The pomegranate represents the fruit of the Spirit—character, maturity, and righteousness.
The bell represents the gifts of the Spirit—the supernatural manifestations of God’s presence.
If you only have the fruit, you can become religious and lack supernatural power. If you only have the gifts, you can become loud and flashy, making noise but lacking depth. The high priest’s robe reminds us that God intends for both to be in operation—character and power, fruit and gifts, love and miracles.
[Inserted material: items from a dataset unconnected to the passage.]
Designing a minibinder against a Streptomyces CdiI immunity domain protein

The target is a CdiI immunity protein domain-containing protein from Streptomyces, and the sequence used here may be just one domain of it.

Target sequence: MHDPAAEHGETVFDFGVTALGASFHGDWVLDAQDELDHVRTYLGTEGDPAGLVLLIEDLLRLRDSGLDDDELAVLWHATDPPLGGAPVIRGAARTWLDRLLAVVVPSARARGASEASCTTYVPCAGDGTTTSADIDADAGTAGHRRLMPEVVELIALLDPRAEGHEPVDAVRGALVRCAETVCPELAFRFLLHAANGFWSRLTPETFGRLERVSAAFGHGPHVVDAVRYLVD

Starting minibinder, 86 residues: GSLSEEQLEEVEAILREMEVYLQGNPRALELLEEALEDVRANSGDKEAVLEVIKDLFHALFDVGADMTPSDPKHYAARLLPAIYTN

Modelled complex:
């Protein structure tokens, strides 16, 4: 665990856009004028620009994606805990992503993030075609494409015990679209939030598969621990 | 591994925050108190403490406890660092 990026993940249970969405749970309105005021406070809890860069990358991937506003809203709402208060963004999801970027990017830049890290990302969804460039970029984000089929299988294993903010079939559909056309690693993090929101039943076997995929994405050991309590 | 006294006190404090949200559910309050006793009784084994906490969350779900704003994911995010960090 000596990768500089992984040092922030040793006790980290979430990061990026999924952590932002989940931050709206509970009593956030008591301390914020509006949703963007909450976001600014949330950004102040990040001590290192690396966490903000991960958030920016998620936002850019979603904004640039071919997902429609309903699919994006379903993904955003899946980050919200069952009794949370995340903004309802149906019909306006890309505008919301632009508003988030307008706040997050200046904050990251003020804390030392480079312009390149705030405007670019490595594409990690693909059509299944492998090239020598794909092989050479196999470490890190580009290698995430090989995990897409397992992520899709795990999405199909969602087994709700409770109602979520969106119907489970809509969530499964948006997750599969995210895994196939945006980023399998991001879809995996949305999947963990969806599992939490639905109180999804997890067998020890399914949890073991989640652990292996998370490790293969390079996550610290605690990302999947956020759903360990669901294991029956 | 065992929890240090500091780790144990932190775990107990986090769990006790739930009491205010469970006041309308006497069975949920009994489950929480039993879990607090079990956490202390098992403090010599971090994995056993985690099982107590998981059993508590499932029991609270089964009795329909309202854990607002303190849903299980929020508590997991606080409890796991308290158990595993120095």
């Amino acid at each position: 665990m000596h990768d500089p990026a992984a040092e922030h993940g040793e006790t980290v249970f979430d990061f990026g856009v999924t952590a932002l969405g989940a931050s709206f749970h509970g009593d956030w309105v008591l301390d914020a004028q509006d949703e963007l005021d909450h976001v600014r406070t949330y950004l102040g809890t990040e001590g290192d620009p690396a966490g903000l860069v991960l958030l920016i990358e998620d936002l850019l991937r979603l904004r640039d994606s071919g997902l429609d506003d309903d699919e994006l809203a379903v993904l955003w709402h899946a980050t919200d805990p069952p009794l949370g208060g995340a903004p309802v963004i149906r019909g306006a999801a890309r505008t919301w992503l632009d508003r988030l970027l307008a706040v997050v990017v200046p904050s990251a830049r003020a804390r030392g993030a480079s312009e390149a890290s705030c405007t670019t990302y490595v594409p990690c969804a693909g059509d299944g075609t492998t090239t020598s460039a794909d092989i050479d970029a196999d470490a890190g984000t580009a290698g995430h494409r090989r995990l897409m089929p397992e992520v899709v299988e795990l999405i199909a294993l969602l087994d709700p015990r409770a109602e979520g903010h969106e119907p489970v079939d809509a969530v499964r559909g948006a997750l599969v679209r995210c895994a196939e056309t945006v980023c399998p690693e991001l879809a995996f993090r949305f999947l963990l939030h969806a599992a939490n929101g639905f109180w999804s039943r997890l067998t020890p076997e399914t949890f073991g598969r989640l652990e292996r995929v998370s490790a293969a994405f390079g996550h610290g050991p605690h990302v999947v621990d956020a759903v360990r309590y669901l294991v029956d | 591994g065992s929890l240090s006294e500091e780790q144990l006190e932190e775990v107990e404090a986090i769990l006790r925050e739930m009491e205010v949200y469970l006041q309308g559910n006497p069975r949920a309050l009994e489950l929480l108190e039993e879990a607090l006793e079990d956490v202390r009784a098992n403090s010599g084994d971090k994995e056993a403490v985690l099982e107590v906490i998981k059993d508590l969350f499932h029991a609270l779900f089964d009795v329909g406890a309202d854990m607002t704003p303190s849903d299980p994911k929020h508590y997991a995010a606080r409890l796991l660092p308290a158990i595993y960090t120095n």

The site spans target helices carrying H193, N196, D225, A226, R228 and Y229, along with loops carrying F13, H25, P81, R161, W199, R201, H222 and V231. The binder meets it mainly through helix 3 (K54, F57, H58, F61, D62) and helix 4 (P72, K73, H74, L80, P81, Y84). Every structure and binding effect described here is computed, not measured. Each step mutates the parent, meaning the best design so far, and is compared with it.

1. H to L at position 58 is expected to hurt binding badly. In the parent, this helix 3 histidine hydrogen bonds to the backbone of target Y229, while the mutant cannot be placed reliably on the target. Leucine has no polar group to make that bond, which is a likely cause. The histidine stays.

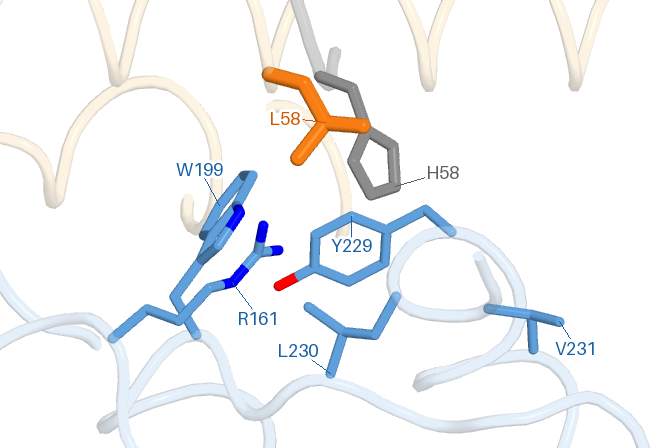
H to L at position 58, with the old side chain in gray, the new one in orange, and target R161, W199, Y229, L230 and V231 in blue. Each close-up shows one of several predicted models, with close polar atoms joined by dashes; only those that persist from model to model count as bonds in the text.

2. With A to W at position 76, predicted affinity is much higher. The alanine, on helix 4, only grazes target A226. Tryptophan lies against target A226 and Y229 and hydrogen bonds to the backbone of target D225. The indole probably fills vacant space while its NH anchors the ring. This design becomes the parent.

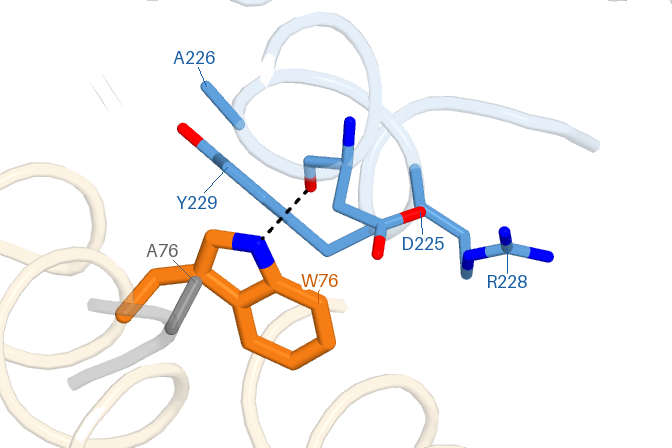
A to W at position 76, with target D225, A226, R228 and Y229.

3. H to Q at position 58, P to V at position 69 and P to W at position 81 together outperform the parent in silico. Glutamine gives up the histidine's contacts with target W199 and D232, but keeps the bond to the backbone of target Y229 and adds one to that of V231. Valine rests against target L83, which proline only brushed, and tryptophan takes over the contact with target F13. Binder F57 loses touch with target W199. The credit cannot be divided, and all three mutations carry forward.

Desire Unlocks the Supernatural
Desire is what leads to manifestation. Show me what someone desires, and I’ll show you the direction their life is moving. If you desire spiritual gifts, they will begin to flow. I remember when I was a younger man and first began wanting to move in the gifts of the Spirit. I had a strong desire, though my motivations may not have been entirely pure at the time. But that desire positioned me for encounters with the supernatural. One such encounter happened when a close friend and his wife, new believers in the faith, received a devastating report. His wife had gone in for an ultrasound, excited to find out their baby’s gender and health status. Instead, the doctors delivered a grim diagnosis.
The child had Down syndrome.
The baby’s heart chambers were not developing properly.
If the baby survived birth, it would likely have severe medical complications.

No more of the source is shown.